SPENCER: Stefan, welcome. It's great to have you on.
STEFAN: Thank you so much, Spencer.
SPENCER: The first topic I want to talk to you about is one that I think is really important in the real world, which is how do we help people be more effective with their altruism? If someone's setting out to improve the world — let's say by donating money — how do we help them do so in a way that actually causes more good rather than less good?
STEFAN: This is the main topic of my research actually, that I'm conducting with Lucius Caviola at Harvard. It's really complex and a nuanced issue in a way. We're thinking that it's not that there's just this one obstacle that is causing people to give less effectively, but there are multiple obstacles. One issue is that people just don't know what the effective charities are and they have other misconceptions about how to donate effectively. So they look at overhead ratios and think that that's a good measure of effectiveness. But actually, you can have a very low overhead ratio but still not be particularly effective if you're working on a very intractable problem, let's say. And many people donate to disaster relief but it can be more effective to donate to charities that work on more recurrent problems.
SPENCER: Let's take a step back. Let's talk about overhead ratio for a second, for those who don't know. As I understand it, the overhead ratio is the percentage of the money going to a charity that is going to things like administration and paying the salaries of the staff and stuff like that, not the direct work that they do, not (let's say) money that's being given to the end recipient. Is that right, it's that ratio?
STEFAN: Exactly. Sorry, I should have been a bit clearer there. Yeah, you're exactly right. People often have this view that it's very important that as much as possible of our resources go to the beneficiaries in the end. And there's some merit to that thinking, of course, because we don't want charities to waste money. But even if you're not literally wasting money on things that are totally unnecessary, you can still fail to be very effective even if you're trying hard and being cautious because you're picking a problem that's hard to make progress on or you're picking a method that's not optimal. So much about charity effectiveness comes from those factors: picking the right problems and addressing those problems with the right methods. And that's something that people might not really recognize but they focus so much on these overhead ratios.

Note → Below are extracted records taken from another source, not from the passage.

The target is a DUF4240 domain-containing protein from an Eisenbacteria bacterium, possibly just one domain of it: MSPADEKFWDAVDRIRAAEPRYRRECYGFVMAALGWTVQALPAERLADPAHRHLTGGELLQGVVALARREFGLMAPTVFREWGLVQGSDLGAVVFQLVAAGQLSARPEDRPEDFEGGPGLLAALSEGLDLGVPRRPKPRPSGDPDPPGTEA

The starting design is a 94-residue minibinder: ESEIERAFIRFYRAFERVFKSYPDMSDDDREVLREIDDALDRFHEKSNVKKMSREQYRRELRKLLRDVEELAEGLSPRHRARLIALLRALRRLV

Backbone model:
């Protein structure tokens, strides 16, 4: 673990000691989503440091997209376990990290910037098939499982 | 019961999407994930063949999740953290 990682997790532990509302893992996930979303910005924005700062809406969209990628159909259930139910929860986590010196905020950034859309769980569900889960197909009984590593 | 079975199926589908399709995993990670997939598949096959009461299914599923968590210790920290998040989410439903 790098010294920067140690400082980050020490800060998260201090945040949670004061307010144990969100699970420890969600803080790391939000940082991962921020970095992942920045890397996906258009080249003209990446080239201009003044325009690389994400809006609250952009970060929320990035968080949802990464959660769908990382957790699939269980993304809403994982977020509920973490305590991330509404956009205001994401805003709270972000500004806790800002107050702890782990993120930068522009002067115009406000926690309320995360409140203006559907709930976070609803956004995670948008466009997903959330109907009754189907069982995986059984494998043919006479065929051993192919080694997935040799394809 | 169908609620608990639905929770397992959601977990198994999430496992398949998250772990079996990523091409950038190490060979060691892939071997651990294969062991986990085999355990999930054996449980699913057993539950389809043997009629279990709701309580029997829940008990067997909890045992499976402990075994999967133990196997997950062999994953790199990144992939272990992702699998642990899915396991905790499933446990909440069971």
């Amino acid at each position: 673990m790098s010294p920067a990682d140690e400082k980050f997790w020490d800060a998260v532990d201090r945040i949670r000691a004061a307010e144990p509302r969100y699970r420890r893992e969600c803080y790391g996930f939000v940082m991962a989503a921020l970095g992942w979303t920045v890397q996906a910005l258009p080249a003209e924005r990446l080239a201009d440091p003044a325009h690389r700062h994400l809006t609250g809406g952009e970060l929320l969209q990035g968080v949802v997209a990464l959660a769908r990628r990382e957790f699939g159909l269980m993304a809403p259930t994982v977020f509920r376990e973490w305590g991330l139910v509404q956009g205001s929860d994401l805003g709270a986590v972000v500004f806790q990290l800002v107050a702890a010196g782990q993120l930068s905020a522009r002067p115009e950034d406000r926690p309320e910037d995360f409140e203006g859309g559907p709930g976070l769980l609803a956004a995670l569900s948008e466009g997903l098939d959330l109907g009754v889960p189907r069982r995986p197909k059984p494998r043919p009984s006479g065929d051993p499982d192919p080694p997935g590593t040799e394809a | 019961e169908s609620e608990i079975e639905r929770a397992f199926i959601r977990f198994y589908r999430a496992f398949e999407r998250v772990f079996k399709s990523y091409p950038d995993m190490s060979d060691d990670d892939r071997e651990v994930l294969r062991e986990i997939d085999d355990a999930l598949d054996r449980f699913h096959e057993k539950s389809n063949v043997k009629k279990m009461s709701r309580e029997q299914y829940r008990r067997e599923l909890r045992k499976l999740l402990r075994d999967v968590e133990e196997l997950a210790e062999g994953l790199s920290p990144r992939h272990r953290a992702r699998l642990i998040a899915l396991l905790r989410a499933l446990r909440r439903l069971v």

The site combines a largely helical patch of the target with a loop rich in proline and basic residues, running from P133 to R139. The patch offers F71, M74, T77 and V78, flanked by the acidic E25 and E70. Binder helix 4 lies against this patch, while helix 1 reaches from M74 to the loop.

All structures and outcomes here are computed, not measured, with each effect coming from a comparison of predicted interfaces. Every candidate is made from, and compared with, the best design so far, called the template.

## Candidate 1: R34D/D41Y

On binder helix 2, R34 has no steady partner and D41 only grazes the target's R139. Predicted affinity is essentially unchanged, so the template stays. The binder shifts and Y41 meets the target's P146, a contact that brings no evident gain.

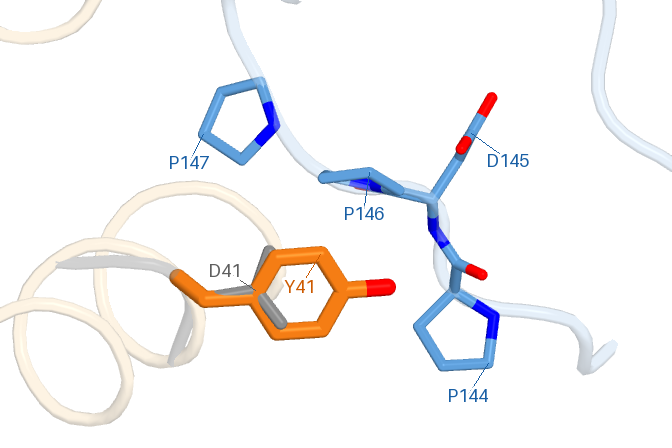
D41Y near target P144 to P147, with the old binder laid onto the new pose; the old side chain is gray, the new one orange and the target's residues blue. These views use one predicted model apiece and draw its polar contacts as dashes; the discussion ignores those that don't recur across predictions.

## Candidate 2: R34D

SPENCER: Right, because I guess the intuition is that, if all of the money is being spent on the salaries of the employees, it feels like they're probably not helping the world very much. But you could imagine a situation where (let's say) 100% of the money is going to the recipient. Let's say what the charity does is they give people vitamin D or something like that and so all of the money is going into giving people vitamin D — that sounds fantastic, very low overhead ratio — but it turns out, actually vitamin D doesn't help the people that are receiving it. Let's suppose that, in this case, it actually gives the people no benefit, then you'd have an extremely low overhead ratio but you'd have actually no impact, right?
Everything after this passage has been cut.